◆ **Exercise description**: Begin at the line below that holds "Modeller: Binder R31" and end at the line that holds "Researcher: How does T52N+H55F fare?", transcribing each line exactly and skipping any picture.

======== Available data ========

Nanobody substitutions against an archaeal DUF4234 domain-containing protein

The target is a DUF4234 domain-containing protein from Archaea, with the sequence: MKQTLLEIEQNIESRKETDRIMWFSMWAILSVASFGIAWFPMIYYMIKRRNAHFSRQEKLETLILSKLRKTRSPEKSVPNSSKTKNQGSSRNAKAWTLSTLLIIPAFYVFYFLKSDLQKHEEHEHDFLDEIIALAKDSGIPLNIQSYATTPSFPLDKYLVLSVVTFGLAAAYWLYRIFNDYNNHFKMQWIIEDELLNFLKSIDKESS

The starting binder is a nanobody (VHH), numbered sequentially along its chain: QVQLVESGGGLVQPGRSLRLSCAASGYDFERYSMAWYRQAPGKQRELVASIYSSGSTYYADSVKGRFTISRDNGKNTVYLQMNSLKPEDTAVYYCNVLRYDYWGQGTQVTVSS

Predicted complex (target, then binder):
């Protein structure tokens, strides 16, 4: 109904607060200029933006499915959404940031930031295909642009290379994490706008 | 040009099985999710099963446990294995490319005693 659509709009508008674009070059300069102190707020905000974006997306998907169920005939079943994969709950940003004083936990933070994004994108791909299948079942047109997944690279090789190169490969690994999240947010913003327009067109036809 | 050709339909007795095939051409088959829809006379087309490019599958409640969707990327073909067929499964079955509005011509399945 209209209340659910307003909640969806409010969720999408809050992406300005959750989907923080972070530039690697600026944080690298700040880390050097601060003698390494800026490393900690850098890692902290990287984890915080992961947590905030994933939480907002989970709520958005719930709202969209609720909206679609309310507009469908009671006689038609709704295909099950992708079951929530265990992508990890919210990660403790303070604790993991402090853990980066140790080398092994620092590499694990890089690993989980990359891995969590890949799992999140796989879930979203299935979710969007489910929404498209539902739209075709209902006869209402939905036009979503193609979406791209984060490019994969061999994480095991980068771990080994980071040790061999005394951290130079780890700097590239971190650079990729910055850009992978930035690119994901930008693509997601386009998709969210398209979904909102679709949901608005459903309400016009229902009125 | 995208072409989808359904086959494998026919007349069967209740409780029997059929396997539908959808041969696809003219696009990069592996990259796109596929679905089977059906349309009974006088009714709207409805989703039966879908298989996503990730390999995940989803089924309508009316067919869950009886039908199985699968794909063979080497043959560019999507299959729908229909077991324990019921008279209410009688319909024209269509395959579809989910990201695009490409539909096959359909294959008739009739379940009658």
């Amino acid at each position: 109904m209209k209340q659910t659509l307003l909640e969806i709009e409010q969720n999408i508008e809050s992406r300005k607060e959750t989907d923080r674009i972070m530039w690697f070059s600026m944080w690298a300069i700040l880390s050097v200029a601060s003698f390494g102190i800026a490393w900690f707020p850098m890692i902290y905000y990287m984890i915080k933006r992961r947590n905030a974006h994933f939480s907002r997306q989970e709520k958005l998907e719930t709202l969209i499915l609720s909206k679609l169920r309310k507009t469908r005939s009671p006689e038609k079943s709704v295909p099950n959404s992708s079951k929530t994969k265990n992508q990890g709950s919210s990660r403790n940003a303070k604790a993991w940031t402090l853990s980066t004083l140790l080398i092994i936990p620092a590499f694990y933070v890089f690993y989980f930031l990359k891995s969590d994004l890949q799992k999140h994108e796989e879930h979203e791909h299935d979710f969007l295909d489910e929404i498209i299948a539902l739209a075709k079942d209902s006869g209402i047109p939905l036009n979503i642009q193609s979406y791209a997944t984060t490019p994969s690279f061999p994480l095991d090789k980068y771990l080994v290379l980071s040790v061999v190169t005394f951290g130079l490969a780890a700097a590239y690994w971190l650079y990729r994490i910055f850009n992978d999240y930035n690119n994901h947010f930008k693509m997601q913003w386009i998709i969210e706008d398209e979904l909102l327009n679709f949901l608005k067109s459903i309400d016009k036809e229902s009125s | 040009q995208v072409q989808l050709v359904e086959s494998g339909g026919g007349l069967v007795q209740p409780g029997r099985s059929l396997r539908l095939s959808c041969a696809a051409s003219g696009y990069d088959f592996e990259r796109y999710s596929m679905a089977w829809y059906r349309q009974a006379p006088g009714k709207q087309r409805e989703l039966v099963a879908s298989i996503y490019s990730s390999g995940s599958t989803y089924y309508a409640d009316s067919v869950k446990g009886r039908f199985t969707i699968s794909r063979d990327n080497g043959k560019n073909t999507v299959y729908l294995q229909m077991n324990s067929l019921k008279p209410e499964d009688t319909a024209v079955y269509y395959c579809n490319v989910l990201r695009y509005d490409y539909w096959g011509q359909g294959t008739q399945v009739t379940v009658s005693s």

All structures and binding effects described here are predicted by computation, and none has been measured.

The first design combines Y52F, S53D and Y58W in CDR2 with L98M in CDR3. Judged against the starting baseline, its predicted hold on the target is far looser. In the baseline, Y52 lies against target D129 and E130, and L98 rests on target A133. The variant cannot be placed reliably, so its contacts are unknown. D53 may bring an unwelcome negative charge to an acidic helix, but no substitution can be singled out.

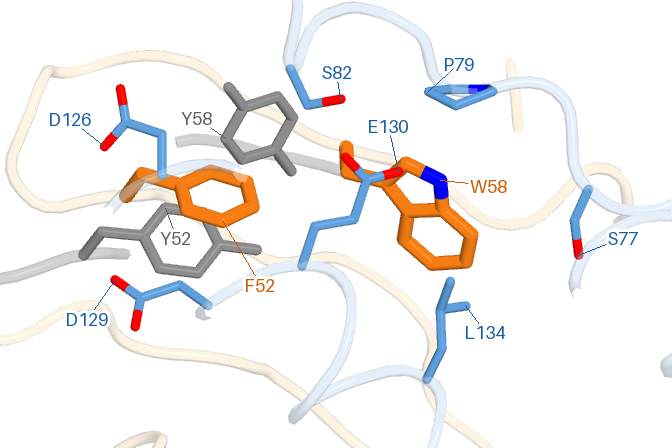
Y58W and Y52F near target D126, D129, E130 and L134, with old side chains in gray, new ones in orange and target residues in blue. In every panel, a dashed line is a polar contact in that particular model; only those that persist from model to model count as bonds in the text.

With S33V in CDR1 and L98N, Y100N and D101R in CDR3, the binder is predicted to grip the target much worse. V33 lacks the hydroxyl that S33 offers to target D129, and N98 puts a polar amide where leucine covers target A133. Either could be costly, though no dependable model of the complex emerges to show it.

========
======== Available data ========

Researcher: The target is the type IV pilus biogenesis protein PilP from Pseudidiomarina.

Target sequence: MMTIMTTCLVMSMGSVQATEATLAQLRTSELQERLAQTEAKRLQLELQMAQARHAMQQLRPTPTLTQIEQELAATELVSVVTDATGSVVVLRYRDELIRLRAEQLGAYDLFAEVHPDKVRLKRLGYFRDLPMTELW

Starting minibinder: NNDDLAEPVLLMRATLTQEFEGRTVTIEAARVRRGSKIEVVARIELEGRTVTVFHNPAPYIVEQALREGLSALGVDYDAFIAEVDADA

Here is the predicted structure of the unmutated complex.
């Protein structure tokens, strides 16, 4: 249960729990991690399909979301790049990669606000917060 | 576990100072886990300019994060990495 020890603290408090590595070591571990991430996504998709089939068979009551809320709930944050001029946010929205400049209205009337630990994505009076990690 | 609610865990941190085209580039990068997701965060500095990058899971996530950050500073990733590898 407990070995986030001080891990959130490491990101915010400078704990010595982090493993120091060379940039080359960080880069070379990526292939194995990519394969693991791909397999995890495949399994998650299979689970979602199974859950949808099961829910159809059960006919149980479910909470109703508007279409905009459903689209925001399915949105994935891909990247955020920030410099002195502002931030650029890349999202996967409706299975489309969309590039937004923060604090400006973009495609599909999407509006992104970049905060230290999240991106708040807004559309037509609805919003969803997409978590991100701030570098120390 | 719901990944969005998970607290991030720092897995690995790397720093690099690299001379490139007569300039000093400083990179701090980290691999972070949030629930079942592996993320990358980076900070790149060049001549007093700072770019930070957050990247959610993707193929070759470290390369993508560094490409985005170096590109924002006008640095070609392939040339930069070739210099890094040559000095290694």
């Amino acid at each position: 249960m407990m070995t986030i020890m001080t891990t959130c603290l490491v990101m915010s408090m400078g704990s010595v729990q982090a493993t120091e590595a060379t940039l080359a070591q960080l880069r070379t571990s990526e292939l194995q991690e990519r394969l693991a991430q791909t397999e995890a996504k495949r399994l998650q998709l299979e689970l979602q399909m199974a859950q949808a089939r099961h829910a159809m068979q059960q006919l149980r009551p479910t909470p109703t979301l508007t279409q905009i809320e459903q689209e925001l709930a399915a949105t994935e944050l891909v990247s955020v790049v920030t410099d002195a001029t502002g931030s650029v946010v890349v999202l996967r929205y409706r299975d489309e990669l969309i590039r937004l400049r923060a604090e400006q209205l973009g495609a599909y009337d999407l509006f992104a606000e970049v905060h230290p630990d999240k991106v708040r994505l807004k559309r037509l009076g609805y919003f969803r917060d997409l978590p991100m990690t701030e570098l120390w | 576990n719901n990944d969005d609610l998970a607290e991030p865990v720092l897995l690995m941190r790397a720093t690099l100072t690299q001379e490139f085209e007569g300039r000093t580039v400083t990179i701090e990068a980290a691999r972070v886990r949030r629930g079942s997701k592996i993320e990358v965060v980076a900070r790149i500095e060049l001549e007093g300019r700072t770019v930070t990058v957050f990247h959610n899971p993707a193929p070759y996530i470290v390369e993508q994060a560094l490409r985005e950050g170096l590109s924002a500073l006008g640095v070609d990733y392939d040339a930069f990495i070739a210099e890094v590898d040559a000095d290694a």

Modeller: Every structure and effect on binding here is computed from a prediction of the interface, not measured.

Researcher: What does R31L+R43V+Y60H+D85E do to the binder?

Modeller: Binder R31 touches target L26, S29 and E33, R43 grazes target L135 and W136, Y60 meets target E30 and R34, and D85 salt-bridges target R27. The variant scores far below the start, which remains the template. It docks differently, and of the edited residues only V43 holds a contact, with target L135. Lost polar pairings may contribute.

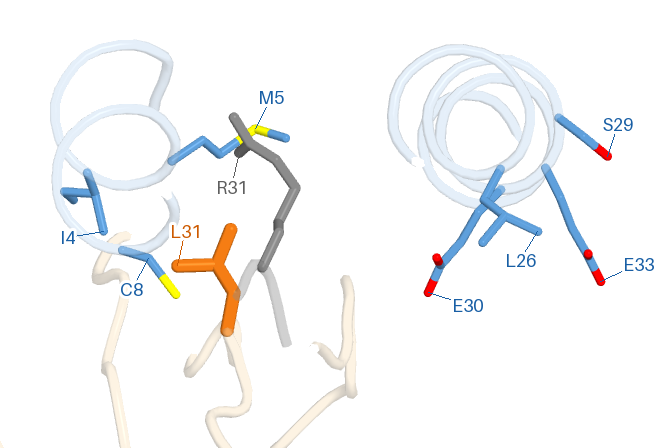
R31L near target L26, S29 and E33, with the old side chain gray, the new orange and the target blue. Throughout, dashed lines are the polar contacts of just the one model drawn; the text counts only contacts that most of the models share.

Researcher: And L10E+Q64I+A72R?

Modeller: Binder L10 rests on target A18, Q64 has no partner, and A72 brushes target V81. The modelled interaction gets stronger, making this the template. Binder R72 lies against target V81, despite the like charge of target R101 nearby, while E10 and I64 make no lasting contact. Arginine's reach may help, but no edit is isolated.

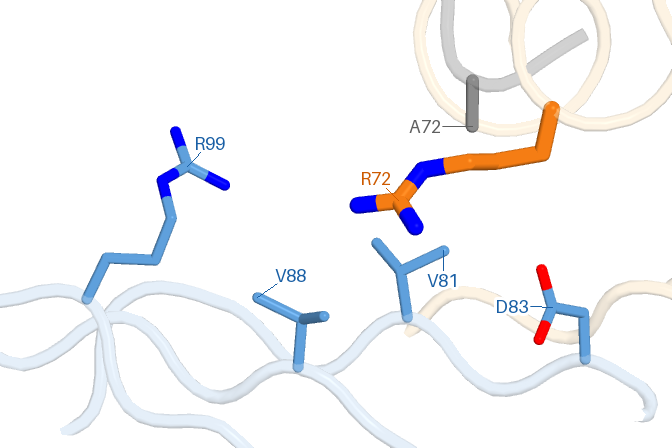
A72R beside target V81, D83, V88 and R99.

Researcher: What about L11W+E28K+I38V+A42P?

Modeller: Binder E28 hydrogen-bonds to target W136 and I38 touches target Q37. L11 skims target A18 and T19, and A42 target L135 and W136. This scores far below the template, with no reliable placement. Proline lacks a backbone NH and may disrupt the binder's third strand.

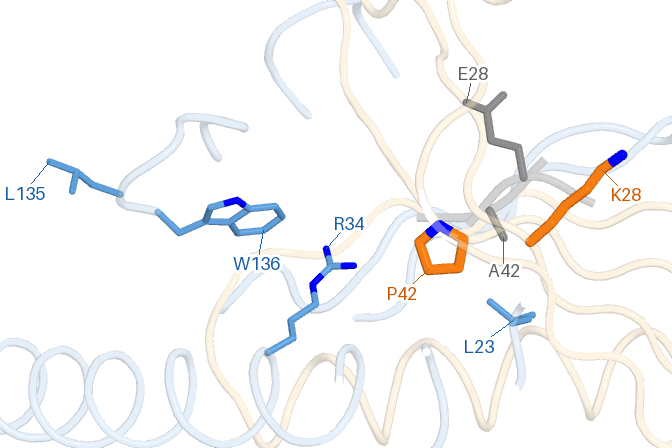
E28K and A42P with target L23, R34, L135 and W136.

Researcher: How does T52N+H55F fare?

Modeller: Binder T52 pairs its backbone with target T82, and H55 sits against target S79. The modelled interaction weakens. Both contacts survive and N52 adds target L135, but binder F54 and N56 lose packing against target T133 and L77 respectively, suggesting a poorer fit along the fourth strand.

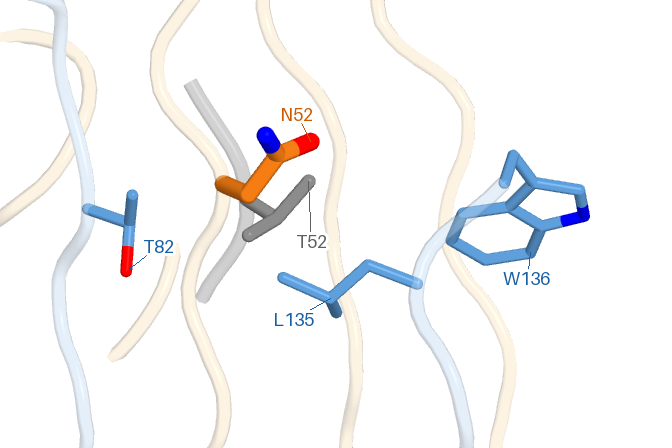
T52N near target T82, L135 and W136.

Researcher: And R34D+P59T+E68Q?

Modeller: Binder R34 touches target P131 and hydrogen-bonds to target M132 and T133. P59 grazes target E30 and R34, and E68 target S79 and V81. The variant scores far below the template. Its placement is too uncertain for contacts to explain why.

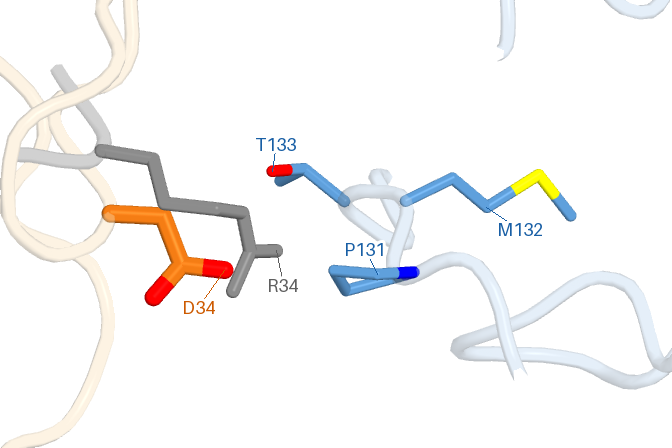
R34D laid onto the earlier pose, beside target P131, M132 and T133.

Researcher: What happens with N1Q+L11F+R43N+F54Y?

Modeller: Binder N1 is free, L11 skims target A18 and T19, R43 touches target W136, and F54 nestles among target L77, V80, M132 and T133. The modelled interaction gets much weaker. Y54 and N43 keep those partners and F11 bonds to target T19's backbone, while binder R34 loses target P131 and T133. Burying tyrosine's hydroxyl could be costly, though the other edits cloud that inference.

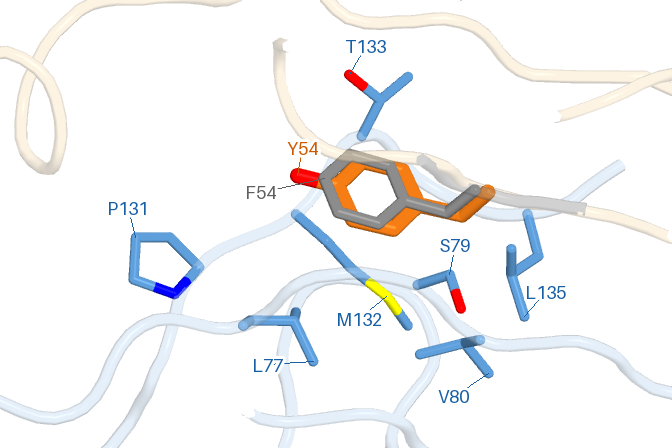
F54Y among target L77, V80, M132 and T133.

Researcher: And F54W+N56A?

========

◆ **Result for this exercise**:
Modeller: Binder R31 touches target L26, S29 and E33, R43 grazes target L135 and W136, Y60 meets target E30 and R34, and D85 salt-bridges target R27. The variant scores far below the start, which remains the template. It docks differently, and of the edited residues only V43 holds a contact, with target L135. Lost polar pairings may contribute.

R31L near target L26, S29 and E33, with the old side chain gray, the new orange and the target blue. Throughout, dashed lines are the polar contacts of just the one model drawn; the text counts only contacts that most of the models share.

Researcher: And L10E+Q64I+A72R?

Modeller: Binder L10 rests on target A18, Q64 has no partner, and A72 brushes target V81. The modelled interaction gets stronger, making this the template. Binder R72 lies against target V81, despite the like charge of target R101 nearby, while E10 and I64 make no lasting contact. Arginine's reach may help, but no edit is isolated.

A72R beside target V81, D83, V88 and R99.

Researcher: What about L11W+E28K+I38V+A42P?

Modeller: Binder E28 hydrogen-bonds to target W136 and I38 touches target Q37. L11 skims target A18 and T19, and A42 target L135 and W136. This scores far below the template, with no reliable placement. Proline lacks a backbone NH and may disrupt the binder's third strand.

E28K and A42P with target L23, R34, L135 and W136.

Researcher: How does T52N+H55F fare?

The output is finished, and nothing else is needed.